━━━━━ Data shown ━━━━━

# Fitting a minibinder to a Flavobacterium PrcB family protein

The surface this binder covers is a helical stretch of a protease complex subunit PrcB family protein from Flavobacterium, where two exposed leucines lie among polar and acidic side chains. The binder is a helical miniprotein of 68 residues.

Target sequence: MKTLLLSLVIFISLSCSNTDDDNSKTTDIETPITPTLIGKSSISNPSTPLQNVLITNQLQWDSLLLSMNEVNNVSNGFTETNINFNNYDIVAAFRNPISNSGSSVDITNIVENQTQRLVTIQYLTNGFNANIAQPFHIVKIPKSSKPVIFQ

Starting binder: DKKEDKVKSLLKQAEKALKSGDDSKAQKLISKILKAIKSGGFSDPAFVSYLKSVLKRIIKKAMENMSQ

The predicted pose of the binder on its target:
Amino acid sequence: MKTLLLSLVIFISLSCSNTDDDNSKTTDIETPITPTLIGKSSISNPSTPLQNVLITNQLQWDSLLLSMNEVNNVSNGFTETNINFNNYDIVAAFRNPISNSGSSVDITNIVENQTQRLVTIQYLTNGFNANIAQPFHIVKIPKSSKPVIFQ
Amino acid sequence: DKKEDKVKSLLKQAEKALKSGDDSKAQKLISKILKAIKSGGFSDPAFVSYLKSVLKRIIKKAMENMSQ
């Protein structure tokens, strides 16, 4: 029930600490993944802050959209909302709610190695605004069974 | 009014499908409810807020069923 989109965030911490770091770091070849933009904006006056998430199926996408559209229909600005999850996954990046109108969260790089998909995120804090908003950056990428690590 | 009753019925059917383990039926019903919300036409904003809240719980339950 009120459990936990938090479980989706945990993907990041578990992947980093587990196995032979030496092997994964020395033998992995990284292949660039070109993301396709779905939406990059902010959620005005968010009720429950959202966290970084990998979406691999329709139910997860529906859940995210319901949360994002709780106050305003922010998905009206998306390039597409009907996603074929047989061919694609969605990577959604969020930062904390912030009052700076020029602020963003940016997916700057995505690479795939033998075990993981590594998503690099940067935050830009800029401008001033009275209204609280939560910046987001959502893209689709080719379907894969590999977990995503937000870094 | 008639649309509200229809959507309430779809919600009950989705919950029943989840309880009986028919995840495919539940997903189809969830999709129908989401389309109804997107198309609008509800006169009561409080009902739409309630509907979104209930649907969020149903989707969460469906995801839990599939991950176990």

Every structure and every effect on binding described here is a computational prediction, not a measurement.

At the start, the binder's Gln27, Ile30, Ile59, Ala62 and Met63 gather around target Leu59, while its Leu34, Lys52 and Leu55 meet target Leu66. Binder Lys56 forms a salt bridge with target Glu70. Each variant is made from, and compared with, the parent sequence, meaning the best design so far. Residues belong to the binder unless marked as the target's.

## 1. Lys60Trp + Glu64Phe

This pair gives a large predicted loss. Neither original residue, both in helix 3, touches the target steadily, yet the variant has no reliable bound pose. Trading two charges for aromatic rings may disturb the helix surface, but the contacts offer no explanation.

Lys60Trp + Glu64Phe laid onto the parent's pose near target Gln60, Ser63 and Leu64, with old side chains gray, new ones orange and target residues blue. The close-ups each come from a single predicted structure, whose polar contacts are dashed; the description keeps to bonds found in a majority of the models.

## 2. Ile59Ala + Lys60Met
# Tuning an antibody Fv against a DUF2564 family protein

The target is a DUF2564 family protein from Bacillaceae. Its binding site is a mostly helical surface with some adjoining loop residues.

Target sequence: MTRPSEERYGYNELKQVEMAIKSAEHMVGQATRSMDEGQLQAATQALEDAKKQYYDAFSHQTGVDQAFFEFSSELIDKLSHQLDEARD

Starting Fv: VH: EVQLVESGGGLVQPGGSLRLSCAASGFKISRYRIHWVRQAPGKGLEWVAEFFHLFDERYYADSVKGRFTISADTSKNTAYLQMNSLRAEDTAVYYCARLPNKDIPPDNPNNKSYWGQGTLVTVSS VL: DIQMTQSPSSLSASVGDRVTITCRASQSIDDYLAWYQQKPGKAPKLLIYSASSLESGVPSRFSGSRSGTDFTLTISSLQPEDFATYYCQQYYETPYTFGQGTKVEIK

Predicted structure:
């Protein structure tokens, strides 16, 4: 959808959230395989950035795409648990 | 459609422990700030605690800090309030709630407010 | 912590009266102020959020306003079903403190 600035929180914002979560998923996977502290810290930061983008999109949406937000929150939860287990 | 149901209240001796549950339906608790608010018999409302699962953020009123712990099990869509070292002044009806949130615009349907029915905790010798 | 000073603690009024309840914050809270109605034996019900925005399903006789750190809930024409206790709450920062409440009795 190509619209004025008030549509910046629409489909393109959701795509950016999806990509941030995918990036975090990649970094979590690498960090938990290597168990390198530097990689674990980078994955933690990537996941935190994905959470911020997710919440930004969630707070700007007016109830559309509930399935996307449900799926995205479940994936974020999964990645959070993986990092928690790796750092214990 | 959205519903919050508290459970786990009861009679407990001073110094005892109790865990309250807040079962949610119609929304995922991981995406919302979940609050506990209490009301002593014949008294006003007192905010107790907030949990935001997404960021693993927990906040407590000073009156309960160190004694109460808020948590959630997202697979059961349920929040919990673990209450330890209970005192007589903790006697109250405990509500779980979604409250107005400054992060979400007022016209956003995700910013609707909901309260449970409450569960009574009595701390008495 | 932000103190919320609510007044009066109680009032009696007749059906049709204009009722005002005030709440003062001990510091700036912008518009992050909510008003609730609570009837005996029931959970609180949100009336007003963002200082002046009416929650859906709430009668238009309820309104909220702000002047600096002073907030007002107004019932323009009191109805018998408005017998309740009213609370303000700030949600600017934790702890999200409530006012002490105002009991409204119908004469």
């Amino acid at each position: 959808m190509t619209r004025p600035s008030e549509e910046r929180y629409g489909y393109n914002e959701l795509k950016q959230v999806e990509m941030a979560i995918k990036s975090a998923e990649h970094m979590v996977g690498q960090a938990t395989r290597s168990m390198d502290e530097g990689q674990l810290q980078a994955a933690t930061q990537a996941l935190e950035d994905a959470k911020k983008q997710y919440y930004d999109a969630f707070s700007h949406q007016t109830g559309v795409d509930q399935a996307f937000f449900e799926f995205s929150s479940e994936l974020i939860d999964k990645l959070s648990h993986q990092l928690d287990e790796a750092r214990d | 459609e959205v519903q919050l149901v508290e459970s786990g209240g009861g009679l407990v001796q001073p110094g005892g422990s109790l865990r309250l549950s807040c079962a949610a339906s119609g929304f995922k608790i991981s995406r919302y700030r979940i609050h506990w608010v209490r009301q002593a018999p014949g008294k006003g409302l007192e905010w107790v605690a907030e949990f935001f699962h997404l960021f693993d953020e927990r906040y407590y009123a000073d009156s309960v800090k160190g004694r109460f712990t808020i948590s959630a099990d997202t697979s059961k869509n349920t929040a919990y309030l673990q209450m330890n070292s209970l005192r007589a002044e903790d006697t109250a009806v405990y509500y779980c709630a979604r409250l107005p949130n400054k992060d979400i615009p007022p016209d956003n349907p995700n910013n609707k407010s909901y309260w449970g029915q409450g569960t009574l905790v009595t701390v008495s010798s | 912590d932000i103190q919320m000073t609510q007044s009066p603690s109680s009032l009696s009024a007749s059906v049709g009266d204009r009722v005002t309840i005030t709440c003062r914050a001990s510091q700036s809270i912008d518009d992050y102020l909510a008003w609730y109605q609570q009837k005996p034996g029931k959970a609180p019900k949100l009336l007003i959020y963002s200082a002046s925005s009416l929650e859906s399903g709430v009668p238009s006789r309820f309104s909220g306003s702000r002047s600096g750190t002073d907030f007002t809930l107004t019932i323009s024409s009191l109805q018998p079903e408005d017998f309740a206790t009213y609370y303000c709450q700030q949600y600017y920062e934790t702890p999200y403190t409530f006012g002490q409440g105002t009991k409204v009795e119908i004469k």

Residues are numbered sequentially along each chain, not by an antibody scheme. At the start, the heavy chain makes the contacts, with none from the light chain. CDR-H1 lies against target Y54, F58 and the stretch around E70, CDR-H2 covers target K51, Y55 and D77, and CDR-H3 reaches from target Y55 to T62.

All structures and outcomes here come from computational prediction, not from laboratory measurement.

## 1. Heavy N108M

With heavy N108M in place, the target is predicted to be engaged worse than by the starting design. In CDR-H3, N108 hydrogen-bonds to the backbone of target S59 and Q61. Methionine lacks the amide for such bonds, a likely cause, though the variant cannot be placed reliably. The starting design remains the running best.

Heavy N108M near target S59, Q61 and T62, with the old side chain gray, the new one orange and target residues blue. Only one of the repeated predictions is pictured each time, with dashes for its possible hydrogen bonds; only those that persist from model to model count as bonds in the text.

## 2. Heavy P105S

━━━━━
━━━━━ Data shown ━━━━━

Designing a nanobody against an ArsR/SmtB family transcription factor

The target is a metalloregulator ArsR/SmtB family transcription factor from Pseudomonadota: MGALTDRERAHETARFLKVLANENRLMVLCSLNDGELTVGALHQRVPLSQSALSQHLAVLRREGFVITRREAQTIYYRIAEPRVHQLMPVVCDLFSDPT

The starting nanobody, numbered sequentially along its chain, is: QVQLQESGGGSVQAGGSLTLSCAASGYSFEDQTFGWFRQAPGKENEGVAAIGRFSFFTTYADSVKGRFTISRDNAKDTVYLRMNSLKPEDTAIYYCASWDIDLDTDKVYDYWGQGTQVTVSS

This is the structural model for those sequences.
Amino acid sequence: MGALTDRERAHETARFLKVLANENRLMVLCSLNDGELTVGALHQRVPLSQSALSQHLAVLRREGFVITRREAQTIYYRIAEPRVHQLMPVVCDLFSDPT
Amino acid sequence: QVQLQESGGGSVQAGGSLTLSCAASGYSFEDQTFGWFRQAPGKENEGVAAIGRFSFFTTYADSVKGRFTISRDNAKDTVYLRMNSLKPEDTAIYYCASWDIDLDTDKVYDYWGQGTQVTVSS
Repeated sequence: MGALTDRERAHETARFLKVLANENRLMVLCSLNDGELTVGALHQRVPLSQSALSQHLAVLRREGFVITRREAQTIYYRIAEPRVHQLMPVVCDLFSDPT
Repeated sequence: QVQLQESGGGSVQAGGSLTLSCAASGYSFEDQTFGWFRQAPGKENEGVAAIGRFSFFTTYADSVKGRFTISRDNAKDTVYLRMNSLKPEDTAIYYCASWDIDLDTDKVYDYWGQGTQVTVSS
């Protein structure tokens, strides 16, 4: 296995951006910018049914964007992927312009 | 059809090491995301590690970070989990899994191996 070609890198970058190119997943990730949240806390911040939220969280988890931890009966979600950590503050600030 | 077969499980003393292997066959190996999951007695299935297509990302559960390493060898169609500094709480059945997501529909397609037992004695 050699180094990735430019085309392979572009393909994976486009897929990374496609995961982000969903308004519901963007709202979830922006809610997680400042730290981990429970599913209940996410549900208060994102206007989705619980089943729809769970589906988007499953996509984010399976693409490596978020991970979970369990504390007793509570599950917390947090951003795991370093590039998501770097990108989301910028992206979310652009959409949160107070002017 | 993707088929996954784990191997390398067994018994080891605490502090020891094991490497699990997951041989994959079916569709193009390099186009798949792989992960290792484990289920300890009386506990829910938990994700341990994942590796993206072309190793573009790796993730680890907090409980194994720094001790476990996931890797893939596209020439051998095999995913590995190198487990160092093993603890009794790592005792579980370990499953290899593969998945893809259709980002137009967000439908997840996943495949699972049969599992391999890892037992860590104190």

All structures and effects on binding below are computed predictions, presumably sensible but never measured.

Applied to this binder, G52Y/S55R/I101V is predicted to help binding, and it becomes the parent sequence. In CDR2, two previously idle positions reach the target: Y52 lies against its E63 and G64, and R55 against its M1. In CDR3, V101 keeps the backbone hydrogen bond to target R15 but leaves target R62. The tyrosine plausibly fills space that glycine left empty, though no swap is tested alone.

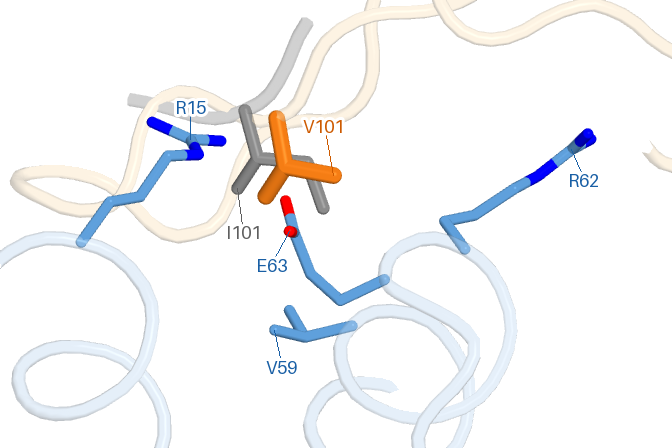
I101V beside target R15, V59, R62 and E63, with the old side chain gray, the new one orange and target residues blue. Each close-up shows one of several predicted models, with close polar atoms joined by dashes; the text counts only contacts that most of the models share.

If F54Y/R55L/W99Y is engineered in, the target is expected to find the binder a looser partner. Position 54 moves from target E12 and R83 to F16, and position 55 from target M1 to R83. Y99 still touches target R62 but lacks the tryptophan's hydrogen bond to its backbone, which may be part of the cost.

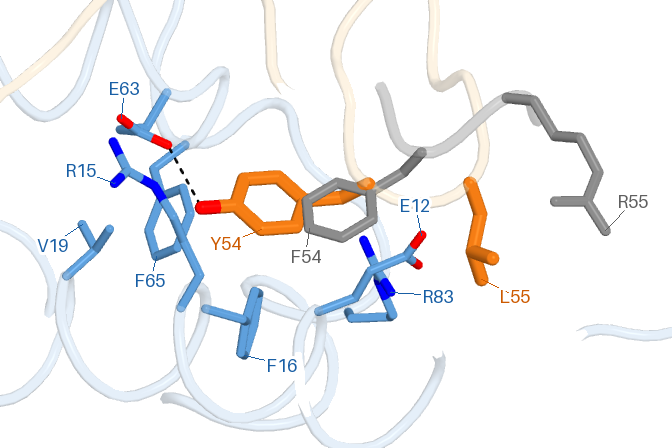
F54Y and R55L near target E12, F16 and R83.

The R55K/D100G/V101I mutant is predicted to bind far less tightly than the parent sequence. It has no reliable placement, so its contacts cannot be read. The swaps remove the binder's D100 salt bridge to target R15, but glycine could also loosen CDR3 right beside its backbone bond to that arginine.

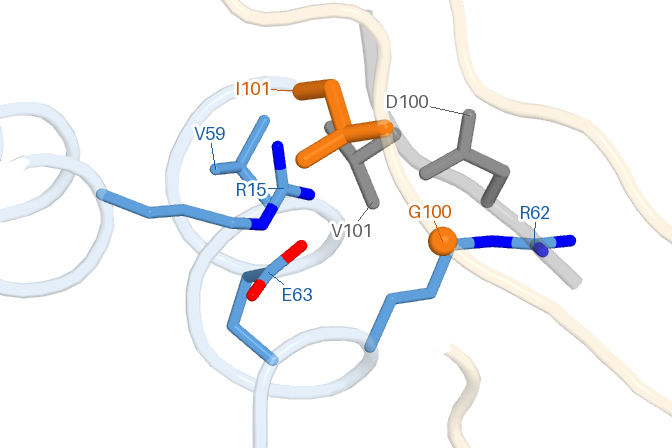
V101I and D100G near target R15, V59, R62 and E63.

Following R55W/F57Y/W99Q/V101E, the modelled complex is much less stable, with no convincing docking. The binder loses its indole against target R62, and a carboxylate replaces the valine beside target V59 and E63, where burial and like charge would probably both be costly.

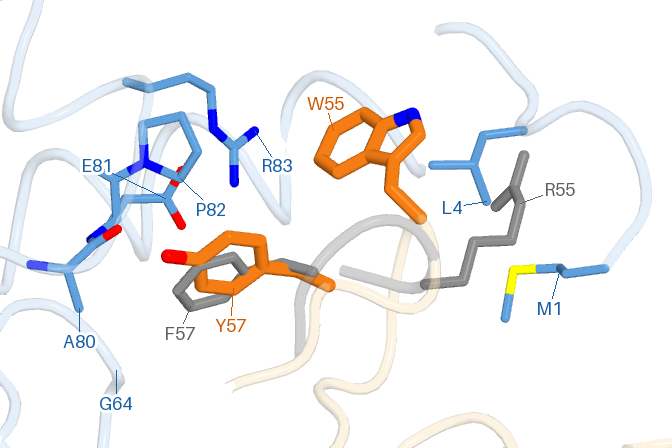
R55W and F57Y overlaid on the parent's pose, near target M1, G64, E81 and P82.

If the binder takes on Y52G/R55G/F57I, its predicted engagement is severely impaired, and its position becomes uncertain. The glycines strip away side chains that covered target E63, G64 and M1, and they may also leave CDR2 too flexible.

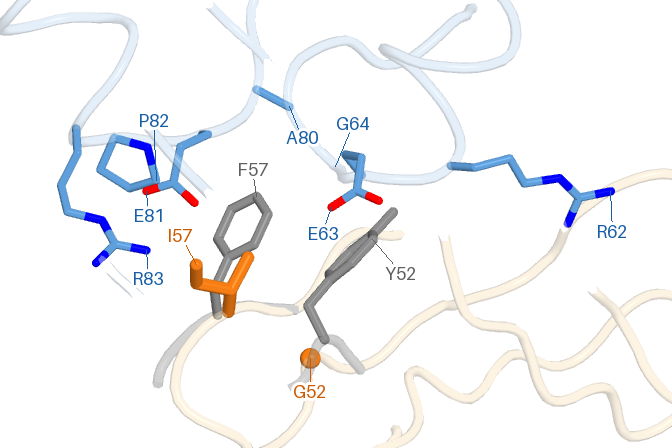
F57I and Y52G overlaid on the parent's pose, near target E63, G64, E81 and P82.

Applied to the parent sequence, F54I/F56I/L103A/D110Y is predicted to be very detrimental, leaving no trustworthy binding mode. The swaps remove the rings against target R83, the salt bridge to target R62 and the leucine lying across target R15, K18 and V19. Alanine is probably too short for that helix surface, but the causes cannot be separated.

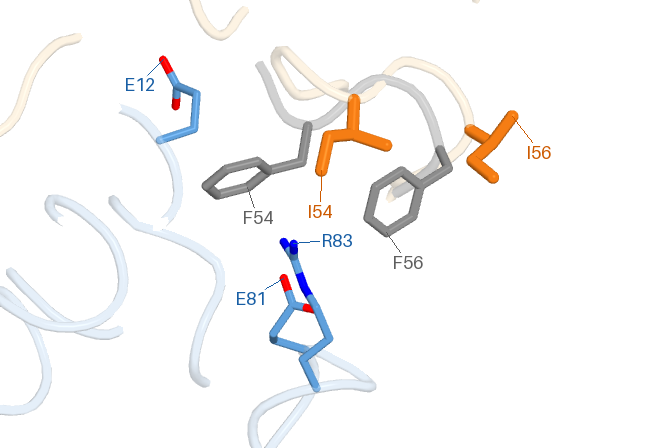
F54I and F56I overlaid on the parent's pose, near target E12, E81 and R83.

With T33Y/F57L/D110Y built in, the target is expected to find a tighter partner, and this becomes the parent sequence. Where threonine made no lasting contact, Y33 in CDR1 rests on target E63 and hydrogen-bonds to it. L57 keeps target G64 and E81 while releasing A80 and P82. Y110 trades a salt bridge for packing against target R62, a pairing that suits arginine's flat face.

━━━━━

Exercise description.
Once a line of the records is found to contain "along", copy it out.

Result.
Residues are numbered sequentially along each chain, not by an antibody scheme. At the start, the heavy chain makes the contacts, with none from the light chain. CDR-H1 lies against target Y54, F58 and the stretch around E70, CDR-H2 covers target K51, Y55 and D77, and CDR-H3 reaches from target Y55 to T62.
The starting nanobody, numbered sequentially along its chain, is: QVQLQESGGGSVQAGGSLTLSCAASGYSFEDQTFGWFRQAPGKENEGVAAIGRFSFFTTYADSVKGRFTISRDNAKDTVYLRMNSLKPEDTAIYYCASWDIDLDTDKVYDYWGQGTQVTVSS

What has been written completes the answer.